Little Noel is a real Twisp. That is such a shock. And so gross.
WEDNESDAY, April 7 — I spent the night in the guest room, grabbing a few snatches of sleep here and there in between violent Noel outbursts. I can’t believe someone hasn’t made a fortune building soundproof isolation chambers for screaming infants. Just how is a person supposed to cope? Joanie thinks Noel has regressed because he misses his mom. That hardly seems possible, but I suppose he hasn’t known the woman for long.
Speaking of Mom’s male offspring, I’ve search all through the house without discovering a single Nick Twisp item. Not even a spare sock to add to my skimpy pack. I’ve been completely expunged from my maternal home. Good thing Nick is no longer with us to receive these gratuitous “don’t exist” messages.

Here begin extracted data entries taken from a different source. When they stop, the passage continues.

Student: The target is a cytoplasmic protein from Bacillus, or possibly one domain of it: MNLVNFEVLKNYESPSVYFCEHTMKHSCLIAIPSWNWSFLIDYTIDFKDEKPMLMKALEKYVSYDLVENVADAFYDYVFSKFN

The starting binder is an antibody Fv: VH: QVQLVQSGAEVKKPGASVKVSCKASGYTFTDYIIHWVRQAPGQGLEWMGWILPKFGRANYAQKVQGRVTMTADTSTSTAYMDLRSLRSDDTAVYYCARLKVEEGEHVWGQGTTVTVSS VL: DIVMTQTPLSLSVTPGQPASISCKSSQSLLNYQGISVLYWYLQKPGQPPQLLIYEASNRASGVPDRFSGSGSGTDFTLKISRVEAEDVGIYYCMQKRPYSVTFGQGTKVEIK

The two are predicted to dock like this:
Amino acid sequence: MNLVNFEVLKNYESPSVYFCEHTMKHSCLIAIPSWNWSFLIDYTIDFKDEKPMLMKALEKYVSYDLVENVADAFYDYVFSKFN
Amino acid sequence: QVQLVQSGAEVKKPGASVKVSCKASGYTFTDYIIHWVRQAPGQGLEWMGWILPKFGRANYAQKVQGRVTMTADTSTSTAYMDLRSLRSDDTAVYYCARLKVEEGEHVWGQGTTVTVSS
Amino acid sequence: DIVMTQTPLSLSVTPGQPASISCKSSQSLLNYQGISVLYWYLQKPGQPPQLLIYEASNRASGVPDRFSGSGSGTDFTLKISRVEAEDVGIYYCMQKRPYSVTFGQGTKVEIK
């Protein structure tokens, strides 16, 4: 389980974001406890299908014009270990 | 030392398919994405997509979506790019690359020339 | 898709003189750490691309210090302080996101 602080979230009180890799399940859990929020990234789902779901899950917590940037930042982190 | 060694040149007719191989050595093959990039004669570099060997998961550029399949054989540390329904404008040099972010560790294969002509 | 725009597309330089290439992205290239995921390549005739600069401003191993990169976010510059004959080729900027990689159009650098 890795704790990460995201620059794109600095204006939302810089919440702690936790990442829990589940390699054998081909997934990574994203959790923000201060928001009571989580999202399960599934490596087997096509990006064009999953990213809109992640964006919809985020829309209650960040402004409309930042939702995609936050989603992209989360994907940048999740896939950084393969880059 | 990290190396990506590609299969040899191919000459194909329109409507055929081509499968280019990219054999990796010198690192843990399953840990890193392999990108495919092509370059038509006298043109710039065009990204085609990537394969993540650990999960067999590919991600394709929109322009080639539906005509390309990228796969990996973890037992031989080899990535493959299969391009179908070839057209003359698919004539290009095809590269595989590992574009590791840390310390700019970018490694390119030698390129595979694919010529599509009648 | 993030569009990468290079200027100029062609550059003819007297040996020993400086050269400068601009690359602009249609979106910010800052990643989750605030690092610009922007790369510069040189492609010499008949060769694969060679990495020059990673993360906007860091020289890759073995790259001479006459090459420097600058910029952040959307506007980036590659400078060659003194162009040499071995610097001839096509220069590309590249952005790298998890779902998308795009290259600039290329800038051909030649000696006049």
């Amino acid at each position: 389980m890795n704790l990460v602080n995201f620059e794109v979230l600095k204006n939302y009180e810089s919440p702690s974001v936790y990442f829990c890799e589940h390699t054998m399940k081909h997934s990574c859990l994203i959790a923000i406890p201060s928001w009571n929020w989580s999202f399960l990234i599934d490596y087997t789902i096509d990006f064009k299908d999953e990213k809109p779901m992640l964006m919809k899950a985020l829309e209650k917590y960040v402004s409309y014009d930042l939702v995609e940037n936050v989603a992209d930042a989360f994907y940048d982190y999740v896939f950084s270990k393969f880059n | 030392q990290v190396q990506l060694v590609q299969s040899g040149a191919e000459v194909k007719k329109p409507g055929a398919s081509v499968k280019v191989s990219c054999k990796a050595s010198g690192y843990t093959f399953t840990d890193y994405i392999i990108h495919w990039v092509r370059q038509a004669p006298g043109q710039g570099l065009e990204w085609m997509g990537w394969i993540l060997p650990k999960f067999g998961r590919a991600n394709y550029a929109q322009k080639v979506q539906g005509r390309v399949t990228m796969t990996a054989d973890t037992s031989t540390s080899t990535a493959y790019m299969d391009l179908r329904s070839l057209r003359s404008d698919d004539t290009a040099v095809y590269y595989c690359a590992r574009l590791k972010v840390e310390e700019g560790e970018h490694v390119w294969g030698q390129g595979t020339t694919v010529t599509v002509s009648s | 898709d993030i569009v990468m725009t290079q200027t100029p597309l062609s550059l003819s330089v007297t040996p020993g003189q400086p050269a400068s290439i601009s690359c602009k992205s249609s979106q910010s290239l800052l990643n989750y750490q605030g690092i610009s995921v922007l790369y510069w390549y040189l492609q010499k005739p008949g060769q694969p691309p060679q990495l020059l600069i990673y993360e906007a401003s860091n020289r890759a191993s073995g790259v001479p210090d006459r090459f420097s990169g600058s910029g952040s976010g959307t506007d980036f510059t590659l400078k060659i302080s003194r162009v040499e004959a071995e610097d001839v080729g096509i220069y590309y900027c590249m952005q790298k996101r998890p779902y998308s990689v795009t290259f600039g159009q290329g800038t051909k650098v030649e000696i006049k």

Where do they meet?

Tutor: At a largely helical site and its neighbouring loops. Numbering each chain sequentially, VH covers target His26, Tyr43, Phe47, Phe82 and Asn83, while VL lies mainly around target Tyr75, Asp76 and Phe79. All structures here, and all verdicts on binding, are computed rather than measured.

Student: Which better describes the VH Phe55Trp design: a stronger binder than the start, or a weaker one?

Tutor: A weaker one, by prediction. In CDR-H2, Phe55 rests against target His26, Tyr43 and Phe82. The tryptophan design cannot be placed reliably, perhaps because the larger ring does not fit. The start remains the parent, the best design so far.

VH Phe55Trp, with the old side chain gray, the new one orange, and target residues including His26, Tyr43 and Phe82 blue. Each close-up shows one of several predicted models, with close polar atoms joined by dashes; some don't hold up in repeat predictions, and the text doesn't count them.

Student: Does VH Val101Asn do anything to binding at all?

Joanie stuck a bottle in Noel’s face so we could converse over breakfast. Sheeni’s check arrived on Monday. Joanie immediately deposited it in a laid-back bank in Berkeley in a new account she
opened under an assumed name. The bad news is it might take a week or more to clear. Meanwhile, Mom continues to chill in the slammer. The worse news is they want to use another big chunk of my $60,000 to hire a lawyer. I suggested Joanie find someone offering budget rates. Perhaps a student attorney whose legal training is still fresh in their mind. Besides, those kids have to start their careers somewhere.
Lance remains in the hospital, but is now out of intensive care. No, Joanie hasn’t visited him, but she did send him a card. Reconstruction surgery starts this week. I say why bother? Better yet, perhaps they could minimize costs and fuss by altering him into a Lancette.